*** Opening of Information given ***

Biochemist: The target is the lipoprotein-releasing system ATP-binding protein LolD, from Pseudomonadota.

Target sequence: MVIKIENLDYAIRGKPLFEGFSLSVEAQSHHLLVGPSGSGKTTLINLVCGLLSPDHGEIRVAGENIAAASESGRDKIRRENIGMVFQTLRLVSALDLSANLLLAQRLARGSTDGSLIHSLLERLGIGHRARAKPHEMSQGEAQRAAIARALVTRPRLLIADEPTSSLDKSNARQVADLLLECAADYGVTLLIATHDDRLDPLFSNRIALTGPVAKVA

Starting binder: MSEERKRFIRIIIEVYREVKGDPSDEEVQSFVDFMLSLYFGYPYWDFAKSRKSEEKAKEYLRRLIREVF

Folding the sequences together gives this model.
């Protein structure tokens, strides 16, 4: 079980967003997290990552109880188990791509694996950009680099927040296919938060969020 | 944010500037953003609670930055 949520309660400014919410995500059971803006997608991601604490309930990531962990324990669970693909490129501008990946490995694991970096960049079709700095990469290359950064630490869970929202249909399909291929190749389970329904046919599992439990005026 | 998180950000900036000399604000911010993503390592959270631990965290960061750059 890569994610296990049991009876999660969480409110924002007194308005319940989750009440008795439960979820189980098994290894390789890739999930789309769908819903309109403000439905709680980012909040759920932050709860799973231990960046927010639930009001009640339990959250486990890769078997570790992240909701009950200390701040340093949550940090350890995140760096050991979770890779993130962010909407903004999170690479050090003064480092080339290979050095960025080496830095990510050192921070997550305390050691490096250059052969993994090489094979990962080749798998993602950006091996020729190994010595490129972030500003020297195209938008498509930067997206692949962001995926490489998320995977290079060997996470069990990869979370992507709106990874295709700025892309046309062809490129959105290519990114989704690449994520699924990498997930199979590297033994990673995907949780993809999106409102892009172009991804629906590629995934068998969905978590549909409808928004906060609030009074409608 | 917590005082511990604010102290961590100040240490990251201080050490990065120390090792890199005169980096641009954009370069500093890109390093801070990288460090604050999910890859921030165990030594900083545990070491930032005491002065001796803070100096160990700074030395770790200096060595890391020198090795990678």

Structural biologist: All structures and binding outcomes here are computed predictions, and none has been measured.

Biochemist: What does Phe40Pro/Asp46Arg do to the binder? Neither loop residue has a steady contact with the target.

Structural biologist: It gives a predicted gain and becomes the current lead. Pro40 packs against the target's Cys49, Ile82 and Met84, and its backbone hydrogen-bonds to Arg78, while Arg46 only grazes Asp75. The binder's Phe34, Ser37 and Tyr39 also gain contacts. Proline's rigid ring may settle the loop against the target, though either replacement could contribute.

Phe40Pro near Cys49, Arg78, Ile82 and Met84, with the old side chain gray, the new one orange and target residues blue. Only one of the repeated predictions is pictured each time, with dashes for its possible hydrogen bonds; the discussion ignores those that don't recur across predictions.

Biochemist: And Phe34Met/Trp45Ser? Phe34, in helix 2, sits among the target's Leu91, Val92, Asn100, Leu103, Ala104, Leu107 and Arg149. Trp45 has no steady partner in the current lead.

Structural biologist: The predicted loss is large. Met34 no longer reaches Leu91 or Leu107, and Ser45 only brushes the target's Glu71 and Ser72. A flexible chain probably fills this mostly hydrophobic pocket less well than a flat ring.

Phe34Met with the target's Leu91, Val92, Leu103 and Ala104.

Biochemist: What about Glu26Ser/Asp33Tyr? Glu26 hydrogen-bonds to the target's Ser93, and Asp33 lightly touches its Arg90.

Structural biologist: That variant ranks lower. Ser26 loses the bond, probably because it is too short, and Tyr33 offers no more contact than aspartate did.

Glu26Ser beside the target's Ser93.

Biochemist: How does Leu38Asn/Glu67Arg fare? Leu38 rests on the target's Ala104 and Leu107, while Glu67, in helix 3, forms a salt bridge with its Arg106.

*** Close of Information given ***

Your task is to output exactly the lines running from the one with "Biochemist: What does" through the final line of the material above, with both ends included.

(Finished exercise)
Biochemist: What does Phe40Pro/Asp46Arg do to the binder? Neither loop residue has a steady contact with the target.

Structural biologist: It gives a predicted gain and becomes the current lead. Pro40 packs against the target's Cys49, Ile82 and Met84, and its backbone hydrogen-bonds to Arg78, while Arg46 only grazes Asp75. The binder's Phe34, Ser37 and Tyr39 also gain contacts. Proline's rigid ring may settle the loop against the target, though either replacement could contribute.

Phe40Pro near Cys49, Arg78, Ile82 and Met84, with the old side chain gray, the new one orange and target residues blue. Only one of the repeated predictions is pictured each time, with dashes for its possible hydrogen bonds; the discussion ignores those that don't recur across predictions.

Biochemist: And Phe34Met/Trp45Ser? Phe34, in helix 2, sits among the target's Leu91, Val92, Asn100, Leu103, Ala104, Leu107 and Arg149. Trp45 has no steady partner in the current lead.

Structural biologist: The predicted loss is large. Met34 no longer reaches Leu91 or Leu107, and Ser45 only brushes the target's Glu71 and Ser72. A flexible chain probably fills this mostly hydrophobic pocket less well than a flat ring.

Phe34Met with the target's Leu91, Val92, Leu103 and Ala104.

Biochemist: What about Glu26Ser/Asp33Tyr? Glu26 hydrogen-bonds to the target's Ser93, and Asp33 lightly touches its Arg90.

Structural biologist: That variant ranks lower. Ser26 loses the bond, probably because it is too short, and Tyr33 offers no more contact than aspartate did.

Glu26Ser beside the target's Ser93.

Biochemist: How does Leu38Asn/Glu67Arg fare? Leu38 rests on the target's Ala104 and Leu107, while Glu67, in helix 3, forms a salt bridge with its Arg106.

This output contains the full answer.